在韦伯看来,科层制是法理型权威的集中体现,科层化管理体制的实质则是工具理性价值诉求对政治体制的渗透,是现代法理官僚治理模式的实践运用,其目的是为了提高行政效率。而党的“群众路线”的实质则是中国共产党人运用唯物史观探索中国特色社会主义民主政治发展方向、推进政治社会化和坚定改革发展道路的策略选择;在中国传统政治文化语境中则体现为官员个人魅力和执政风格在民本价值上的回归。基于此,本文认为要求解这道难题的关键在于找到对立面的实质,打通两者之间的理论域限,在理性设计的科层机制中预留一定的人性化空间,在亲民执政的群众路线之上加装制度保险,以期激发两者的活力。
“科举制度”是我国对人类政治文明的一大贡献,但作为现代意义上的官僚选拔制度即“文官制度”却源自西欧。根据马克斯·韦伯的观点,“分工”是社会有机构成的基础,不同的行业群体逐渐形成“团体”,他们组织活动依据一定的规则,即“一个规范团体行为的制度,”亦即“行政管理制度”[1]80,有相应的行政领导班子及其行为推动这一机制的运转。这些社会组织及其行为具有一定的强制性,是对“权力”、“统治”和“纪律”的执行,所以它对事不对人,这被视为是合法性的行为。所谓“合法性”,在韦伯看来就是“合理性”,即“目的合乎理性或价值合乎理性为取向(或者兼而有之),并制订成章程,同时有权至少要求团体的成员必须尊重它,然而,一般也要求在这个团体的权力范围内(倘若是区域团体,就是在区域之内),落入团体制度视为重要的社会关系或者采取社会行动的人们,必须尊重它。”[1]242-243同时,还认为纳入这一管理体制之下的行政班子成员,其行政行为人应该具备人生自由、岗位特定但不终身制、允许升迁、签署劳动契约、享受财政薪金给养、受岗位制度限制等要岗位条件,其中,“契约任命即自由选择,是现代的官僚体制本质”。[1]247总的来说就是“理性的设计”、“行政的效率”和以及”科学的管理”。
尽管如此,从理论和实践科层面来看,科层制的缺陷也十分明显:
首先,容易导致形式主义。

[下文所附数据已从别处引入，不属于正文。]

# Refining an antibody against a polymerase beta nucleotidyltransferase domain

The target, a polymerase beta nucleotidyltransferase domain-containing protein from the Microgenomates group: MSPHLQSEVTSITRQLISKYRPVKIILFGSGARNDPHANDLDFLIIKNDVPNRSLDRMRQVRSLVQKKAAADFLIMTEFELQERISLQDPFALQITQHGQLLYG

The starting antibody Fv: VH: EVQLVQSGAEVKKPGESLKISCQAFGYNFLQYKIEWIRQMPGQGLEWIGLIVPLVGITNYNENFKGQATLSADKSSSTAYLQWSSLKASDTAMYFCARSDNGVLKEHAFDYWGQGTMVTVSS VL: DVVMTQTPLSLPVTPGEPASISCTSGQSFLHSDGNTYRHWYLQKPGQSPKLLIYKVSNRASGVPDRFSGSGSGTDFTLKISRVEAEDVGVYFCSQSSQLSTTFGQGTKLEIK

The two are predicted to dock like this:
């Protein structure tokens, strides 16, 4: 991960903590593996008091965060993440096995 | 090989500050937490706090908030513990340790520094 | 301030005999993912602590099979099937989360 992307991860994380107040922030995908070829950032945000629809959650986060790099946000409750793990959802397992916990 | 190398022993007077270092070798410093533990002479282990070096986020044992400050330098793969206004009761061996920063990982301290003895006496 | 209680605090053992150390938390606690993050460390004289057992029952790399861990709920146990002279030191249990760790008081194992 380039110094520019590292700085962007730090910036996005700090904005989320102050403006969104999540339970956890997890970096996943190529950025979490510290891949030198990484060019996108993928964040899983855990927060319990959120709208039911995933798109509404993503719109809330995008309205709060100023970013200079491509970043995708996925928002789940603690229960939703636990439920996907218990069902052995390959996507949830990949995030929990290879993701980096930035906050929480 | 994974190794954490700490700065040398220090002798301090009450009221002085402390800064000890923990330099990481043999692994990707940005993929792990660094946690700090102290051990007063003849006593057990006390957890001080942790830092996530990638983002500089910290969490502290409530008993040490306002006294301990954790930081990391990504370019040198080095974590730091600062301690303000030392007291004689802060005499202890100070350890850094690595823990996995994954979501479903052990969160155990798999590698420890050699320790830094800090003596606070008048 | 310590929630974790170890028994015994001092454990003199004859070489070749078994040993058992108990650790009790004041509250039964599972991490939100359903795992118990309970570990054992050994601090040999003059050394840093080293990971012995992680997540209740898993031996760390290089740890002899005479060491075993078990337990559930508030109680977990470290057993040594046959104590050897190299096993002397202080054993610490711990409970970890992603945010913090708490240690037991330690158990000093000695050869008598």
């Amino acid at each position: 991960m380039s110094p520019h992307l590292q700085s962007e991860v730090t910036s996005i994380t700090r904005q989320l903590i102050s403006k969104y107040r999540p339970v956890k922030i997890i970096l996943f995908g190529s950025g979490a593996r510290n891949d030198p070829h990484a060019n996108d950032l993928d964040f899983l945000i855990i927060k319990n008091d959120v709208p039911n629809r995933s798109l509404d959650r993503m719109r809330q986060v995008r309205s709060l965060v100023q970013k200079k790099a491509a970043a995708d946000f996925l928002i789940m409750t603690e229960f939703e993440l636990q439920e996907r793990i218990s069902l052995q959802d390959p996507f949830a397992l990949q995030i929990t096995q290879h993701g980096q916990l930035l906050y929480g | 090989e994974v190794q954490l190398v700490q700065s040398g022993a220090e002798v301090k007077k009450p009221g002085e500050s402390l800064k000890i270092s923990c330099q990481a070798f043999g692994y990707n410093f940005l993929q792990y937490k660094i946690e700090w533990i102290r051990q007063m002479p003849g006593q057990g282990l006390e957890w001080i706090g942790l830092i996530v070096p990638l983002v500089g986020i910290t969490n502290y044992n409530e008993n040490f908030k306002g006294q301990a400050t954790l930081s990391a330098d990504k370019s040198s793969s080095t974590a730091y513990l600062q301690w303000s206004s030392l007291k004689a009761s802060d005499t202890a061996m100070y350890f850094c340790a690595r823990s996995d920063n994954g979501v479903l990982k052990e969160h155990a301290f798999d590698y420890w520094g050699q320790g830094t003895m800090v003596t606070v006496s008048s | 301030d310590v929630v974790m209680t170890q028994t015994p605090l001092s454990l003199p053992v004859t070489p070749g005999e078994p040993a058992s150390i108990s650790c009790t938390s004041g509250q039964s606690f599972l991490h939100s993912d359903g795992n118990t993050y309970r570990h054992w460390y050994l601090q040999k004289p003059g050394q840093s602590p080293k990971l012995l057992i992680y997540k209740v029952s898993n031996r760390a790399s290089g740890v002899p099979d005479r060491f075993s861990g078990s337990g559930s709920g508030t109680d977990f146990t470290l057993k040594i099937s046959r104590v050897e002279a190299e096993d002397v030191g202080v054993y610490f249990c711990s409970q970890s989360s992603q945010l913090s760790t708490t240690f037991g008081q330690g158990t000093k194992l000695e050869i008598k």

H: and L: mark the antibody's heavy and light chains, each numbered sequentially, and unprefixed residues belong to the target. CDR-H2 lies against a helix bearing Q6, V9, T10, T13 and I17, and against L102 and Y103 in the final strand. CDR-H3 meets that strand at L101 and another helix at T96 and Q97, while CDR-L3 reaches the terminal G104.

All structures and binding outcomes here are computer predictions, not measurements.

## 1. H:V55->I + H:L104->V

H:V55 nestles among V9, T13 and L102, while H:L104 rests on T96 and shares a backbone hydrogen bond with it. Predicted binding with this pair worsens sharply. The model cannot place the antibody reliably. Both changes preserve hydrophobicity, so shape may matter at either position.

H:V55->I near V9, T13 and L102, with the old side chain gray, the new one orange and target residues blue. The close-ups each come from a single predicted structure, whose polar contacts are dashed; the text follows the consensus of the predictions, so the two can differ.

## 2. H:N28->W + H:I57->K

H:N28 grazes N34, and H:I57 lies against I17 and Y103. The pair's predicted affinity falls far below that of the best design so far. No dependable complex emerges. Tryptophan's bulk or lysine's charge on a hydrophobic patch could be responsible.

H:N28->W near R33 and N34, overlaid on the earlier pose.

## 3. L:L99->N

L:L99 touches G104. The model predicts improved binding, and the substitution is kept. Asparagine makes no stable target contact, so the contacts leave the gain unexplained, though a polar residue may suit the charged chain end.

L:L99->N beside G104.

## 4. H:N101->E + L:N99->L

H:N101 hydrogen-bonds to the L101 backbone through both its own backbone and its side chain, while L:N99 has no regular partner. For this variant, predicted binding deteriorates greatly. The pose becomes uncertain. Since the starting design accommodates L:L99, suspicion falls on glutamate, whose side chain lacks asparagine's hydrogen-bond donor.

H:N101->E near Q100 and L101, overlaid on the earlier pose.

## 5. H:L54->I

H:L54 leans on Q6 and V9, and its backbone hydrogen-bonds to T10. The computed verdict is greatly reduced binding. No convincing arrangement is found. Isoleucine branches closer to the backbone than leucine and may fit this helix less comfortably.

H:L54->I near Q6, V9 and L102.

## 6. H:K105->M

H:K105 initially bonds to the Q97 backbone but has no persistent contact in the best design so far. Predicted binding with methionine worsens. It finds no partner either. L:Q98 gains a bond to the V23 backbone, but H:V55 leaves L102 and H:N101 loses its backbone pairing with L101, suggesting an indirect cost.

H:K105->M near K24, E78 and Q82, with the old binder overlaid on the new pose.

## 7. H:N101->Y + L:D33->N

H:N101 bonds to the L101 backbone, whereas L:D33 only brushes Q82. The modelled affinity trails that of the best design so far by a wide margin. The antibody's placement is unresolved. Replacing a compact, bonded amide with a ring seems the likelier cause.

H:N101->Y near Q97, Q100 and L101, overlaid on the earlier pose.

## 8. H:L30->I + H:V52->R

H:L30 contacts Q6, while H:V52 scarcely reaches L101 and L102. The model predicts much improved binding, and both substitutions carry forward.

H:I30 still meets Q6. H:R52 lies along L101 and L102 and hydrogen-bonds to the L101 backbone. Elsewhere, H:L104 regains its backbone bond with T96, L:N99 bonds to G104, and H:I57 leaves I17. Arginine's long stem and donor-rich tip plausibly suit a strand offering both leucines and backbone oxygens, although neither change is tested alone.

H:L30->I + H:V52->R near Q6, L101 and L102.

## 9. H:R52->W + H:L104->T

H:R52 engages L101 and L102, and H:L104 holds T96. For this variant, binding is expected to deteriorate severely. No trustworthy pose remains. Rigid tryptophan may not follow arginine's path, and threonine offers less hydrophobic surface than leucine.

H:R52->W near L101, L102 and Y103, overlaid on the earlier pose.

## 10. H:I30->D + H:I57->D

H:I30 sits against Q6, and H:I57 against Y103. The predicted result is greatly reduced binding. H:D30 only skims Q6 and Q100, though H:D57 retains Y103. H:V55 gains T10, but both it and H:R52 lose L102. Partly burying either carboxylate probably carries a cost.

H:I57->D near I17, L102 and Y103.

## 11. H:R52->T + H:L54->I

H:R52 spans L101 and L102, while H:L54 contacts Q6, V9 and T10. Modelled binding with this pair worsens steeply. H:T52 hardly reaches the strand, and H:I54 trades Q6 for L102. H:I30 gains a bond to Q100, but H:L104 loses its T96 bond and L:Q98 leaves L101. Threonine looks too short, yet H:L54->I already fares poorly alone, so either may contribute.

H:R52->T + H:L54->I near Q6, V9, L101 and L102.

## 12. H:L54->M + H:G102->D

由于科层化管理体制的设置主要基于社会行业分工,并且实施层层管理和条块分离的管理模式,整个体制的运行主要是机械性的,致使效率低下。
其次,容易导致官僚主义。行政官员的主要工作是在凭借了现代化的电话、电报和发达交通运输系统而在办公室里完成的,也就是说他们对外界的认知仅限于层层转换后的材料和数据,对于实际的情形并不完全掌握,因此诸多政策措施是脱离实际的。
再次,容易抹杀个人性格。这是形式主义和官僚主义的必然后果,被整合进所谓“体制”内的自然人,在恪守清规戒律的同时,他不能有“憎恨和激情”,也没有“‘爱’和‘狂热’”[1]250,它不会因人而异,而是实现了“人人平等”形式的去个性化。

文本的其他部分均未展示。